Studio album by George Strait
- Released: October 6, 1983
- Recorded: July 1983
- Studio: Woodland (Nashville, Tennessee)
- Genre: Texas country; honky-tonk; Western swing;
- Length: 26:38
- Label: MCA
- Producer: Ray Baker

George Strait chronology
| Strait from the Heart (1982) | Right or Wrong (1983) | Does Fort Worth Ever Cross Your Mind (1984) |

Singles from Right or Wrong
- "You Look So Good in Love" Released: September 22, 1983; "Right or Wrong" Released: January 25, 1984; "Let's Fall to Pieces Together" Released: May 17, 1984;

= Right or Wrong (George Strait album) =

Right or Wrong is the third studio album by American country music artist George Strait, released on October 6, 1983, by MCA Records.

Right or Wrong topped Billboard's (North America) Top Country albums chart, and peaked at #163 on the Billboard 200 albums chart. The singles "You Look So Good in Love" (which was Strait's first song to have a music video), "Right or Wrong" and "Let's Fall to Pieces Together" all topped the Hot Country Singles chart.
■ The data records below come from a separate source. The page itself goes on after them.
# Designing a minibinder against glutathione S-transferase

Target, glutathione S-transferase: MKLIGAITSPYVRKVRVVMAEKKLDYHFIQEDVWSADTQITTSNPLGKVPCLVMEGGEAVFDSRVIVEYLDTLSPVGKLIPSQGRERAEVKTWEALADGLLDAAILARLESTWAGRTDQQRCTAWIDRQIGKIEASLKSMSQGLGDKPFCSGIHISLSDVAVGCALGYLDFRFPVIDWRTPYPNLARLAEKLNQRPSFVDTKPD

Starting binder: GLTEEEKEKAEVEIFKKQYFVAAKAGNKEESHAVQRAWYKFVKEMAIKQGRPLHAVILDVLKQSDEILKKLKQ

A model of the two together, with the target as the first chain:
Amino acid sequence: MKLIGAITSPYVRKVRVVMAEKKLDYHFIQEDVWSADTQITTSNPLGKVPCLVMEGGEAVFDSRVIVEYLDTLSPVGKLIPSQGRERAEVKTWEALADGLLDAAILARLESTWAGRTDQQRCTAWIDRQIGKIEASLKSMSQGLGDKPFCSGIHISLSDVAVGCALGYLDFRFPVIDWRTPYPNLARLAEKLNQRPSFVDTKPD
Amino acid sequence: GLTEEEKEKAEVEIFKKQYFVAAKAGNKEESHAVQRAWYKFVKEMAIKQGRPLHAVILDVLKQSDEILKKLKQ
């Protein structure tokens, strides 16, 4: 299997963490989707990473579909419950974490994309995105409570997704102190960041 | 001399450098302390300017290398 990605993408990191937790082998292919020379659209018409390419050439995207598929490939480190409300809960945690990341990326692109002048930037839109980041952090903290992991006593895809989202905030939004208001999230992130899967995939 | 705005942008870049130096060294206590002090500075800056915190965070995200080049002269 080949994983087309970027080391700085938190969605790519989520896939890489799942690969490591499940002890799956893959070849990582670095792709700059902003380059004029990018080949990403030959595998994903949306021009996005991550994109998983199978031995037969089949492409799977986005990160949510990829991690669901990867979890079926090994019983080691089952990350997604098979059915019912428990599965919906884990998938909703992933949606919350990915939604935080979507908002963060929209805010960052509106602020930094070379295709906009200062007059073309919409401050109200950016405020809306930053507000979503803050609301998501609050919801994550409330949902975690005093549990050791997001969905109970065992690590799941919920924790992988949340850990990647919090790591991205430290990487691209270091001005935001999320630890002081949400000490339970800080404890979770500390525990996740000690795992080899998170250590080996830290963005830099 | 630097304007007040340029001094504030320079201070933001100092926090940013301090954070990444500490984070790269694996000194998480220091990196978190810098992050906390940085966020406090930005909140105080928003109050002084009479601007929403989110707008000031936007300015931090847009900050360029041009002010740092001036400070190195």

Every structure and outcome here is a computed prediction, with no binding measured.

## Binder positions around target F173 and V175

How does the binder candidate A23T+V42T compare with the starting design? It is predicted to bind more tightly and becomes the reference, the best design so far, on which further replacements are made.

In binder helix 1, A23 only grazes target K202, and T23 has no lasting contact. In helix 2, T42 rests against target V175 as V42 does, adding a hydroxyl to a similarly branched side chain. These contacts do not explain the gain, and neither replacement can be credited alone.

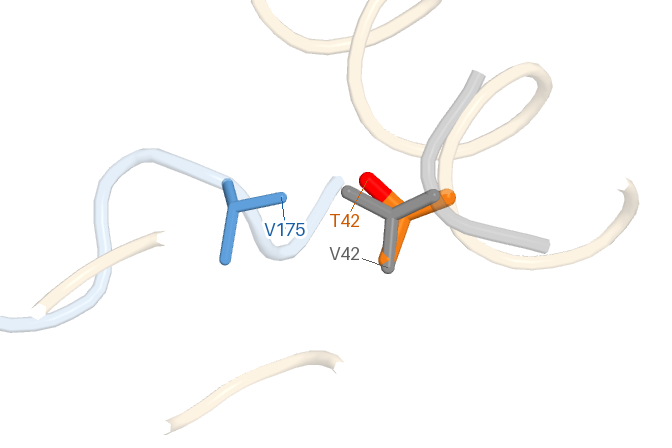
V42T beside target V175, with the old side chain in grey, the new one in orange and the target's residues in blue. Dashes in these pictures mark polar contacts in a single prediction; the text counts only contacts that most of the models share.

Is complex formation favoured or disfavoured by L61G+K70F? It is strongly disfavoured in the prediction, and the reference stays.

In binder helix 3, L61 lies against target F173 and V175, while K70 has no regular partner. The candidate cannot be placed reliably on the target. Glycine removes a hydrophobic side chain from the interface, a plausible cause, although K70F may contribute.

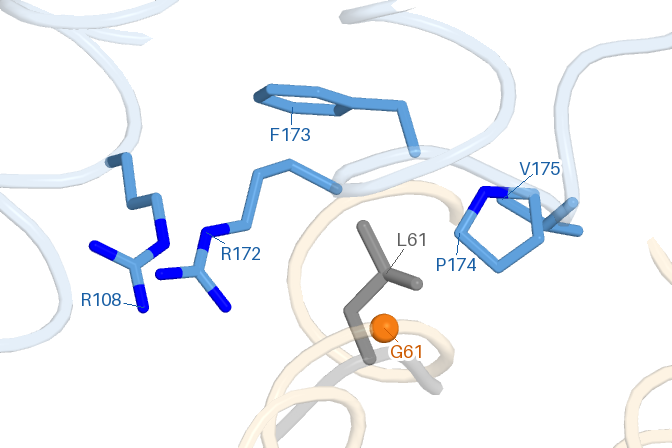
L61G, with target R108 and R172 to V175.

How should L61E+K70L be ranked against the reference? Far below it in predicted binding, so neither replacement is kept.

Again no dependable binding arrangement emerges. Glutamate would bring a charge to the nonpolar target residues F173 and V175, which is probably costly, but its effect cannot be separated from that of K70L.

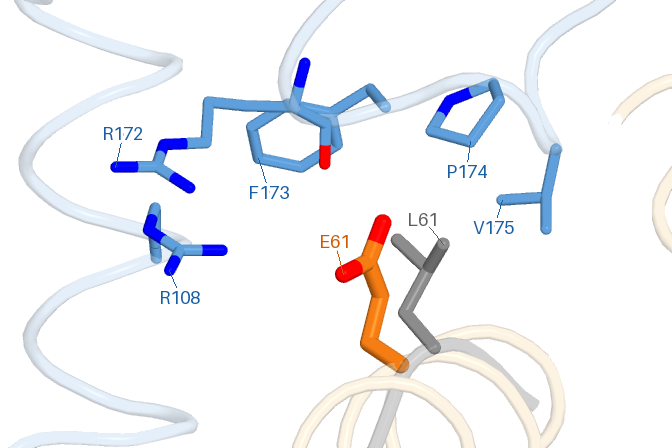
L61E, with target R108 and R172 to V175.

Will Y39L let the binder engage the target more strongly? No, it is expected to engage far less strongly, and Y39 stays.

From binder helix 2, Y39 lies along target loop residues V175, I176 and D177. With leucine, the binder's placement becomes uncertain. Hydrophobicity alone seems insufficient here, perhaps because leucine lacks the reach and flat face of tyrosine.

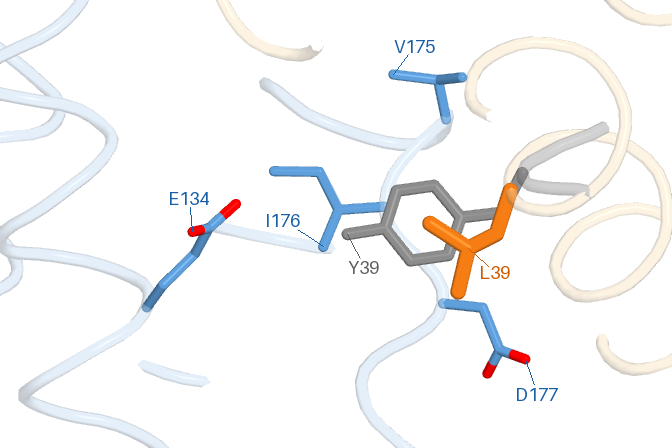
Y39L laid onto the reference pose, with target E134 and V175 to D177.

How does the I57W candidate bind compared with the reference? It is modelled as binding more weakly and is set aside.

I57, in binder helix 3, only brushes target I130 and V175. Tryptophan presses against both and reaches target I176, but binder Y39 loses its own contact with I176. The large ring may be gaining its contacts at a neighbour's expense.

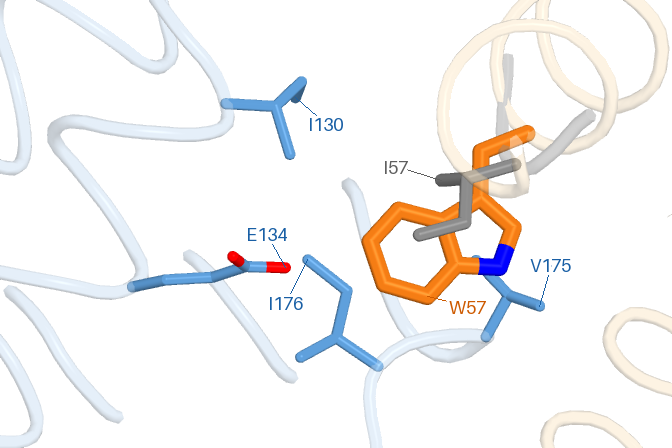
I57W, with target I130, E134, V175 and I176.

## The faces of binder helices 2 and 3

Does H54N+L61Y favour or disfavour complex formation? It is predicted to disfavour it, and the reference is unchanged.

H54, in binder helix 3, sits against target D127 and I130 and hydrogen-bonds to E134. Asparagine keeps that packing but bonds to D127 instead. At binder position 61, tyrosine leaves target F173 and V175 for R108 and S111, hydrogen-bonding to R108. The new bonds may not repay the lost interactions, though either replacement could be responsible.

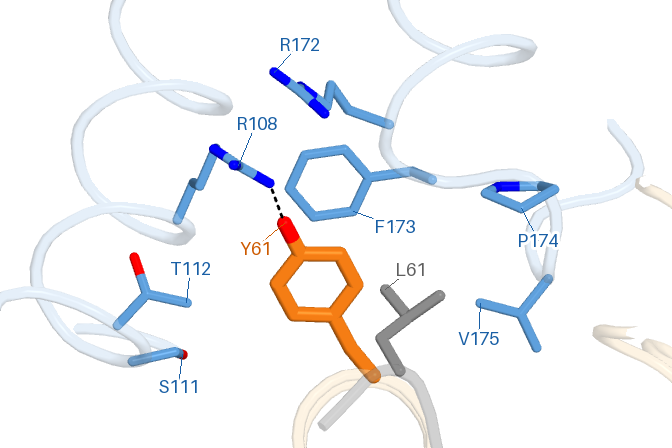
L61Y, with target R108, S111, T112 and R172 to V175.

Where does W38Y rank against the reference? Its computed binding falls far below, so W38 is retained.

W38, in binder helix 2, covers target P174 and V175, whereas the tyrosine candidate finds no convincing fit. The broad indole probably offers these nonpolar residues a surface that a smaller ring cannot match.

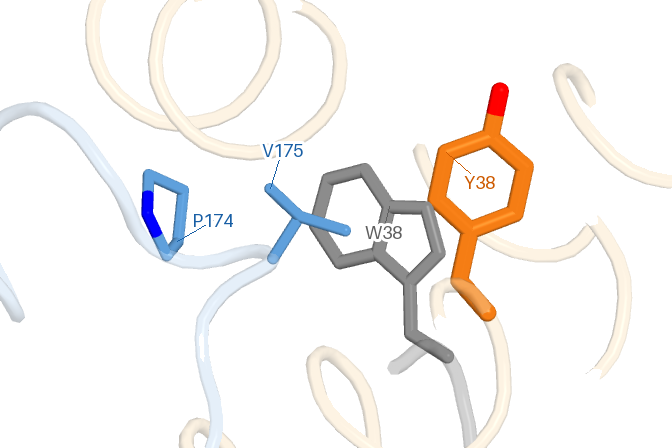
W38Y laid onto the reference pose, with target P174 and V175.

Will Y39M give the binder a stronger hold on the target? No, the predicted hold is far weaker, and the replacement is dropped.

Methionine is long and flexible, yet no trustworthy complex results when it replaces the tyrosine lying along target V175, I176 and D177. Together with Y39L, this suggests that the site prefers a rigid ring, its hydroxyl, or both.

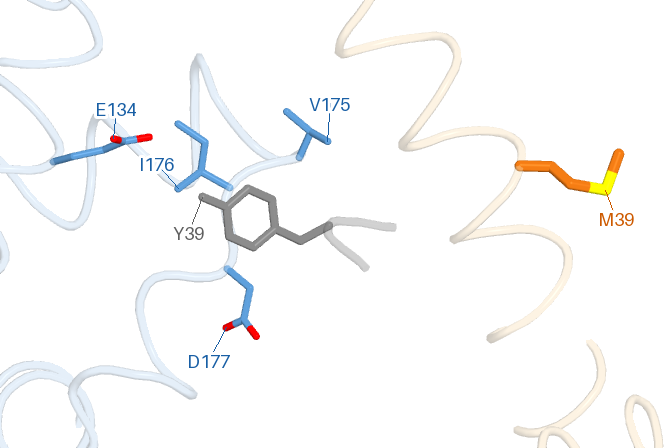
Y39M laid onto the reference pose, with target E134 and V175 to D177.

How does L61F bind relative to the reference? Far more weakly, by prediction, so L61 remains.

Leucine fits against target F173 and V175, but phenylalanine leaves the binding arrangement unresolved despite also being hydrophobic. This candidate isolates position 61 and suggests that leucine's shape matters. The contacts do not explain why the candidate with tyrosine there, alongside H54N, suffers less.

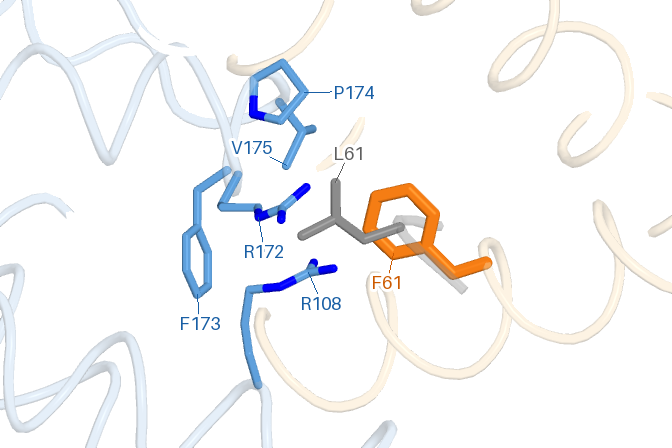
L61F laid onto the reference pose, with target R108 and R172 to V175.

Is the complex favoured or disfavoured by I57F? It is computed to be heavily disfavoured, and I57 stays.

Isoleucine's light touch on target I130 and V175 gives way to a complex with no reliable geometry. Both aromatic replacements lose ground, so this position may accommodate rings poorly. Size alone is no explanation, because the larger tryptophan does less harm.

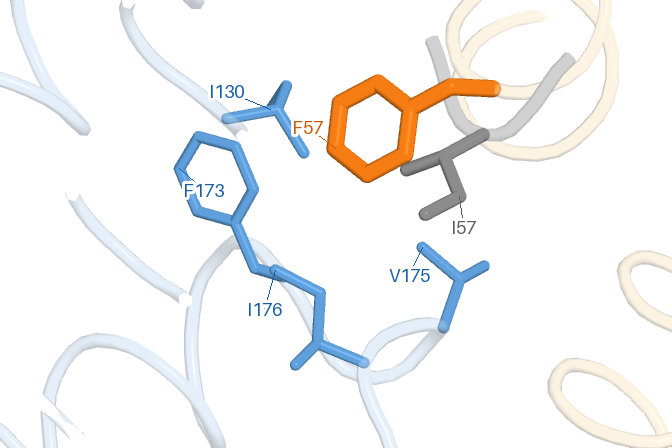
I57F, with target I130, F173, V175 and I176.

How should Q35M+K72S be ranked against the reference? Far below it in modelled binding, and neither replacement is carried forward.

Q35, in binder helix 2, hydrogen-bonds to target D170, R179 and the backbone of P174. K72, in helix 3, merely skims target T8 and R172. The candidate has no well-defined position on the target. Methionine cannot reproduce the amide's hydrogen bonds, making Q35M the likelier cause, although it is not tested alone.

There were three cover songs on the album: 1) "Right or Wrong", a traditional song dating back to the 1920s which was previously most associated with the Emmett Miller and Bob Wills versions; 2) the Hank Williams song "I'm Satisfied with You"; and 3) the Merle Haggard song, "Our Paths May Never Cross". The album was recorded and mixed digitally.

Professional ratings
Review scores
| Source | Rating |
| AllMusic |  |

==Track listing==

| No. | Title | Writer(s) | Length |
|---|---|---|---|
| 1. | "You Look So Good in Love" | Glen Ballard; Rory Bourke; Kerry Chater; | 3:13 |
| 2. | "Right or Wrong" | Paul Biese; Haven Gillespie; Arthur L. Sizemore; | 2:05 |
| 3. | "A Little Heaven's Rubbing off on Me" | Gene Dobbins; John Scott Sherrill; | 2:41 |
| 4. | "80 Proof Bottle of Tear Stopper" | Darryl Staedtler | 2:12 |
| 5. | "Every Time It Rains (Lord Don't It Pour)" | Charlie Craig; Keith Stegall; | 3:00 |
| 6. | "You're the Cloud I'm On (When I'm High)" | Ronnie Rogers | 2:42 |
| 7. | "Let's Fall to Pieces Together" | Dickey Lee; Tommy Rocco; Johnny Russell; | 2:55 |
| 8. | "I'm Satisfied with You" | Fred Rose | 2:50 |
| 9. | "Our Paths May Never Cross" | Merle Haggard | 2:34 |
| 10. | "Fifteen Years Going Up (And One Night Coming Down)" | Peggy Forman | 2:50 |
| Total length: |  |  | 26:38 |

== Personnel ==

Musicians
- George Strait – lead vocals, acoustic guitar
- Hargus "Pig" Robbins – keyboards
- Bobby Wood – keyboards
- Gregg Galbraith – lead guitars, acoustic guitar
- Reggie Young – lead guitars
- Jimmy Capps – acoustic guitar
- George "Leo" Jackson – acoustic guitar
- Weldon Myrick – steel guitar
- Johnny Gimble – fiddle, mandolin
- Bob Moore – bass
- Leon Rhodes – bass
- Henry Strzelecki – bass
- Jerry Carrigan – drums
- Gene Chrisman – drums
- Doug Clements – backing vocals
- Louis Nunley – backing vocals
- Judy Rodman – backing vocals
- Donna Sheridan – backing vocals
- Hurshel Wiginton – backing vocals

Production
- Ray Baker – producer
- Les Ladd – engineer
- Rick McCollister – engineer
- Ron Reynolds – engineer
- Milan Bogdan – digital editing
- Simon Levy – CD art direction
- Camille Engel Advertising – CD design
- Katie Gillon – CD coordination
- Sherri Halford – CD coordination
- Rick Henson – cover photo

==Charts==

===Weekly charts===

| Chart (1983) | Peak position |
|---|---|
| US Billboard 200 | 163 |
| US Top Country Albums (Billboard) | 1 |

===Year-end charts===

| Chart (1984) | Position |
|---|---|
| US Top Country Albums (Billboard) | 2 |
| Chart (1985) | Position |
| US Top Country Albums (Billboard) | 47 |

==Certifications==

| Region | Certification | Certified units/sales |
| United States (RIAA) | Platinum | 1,000,000^{^} |
^{^} Shipments figures based on certification alone.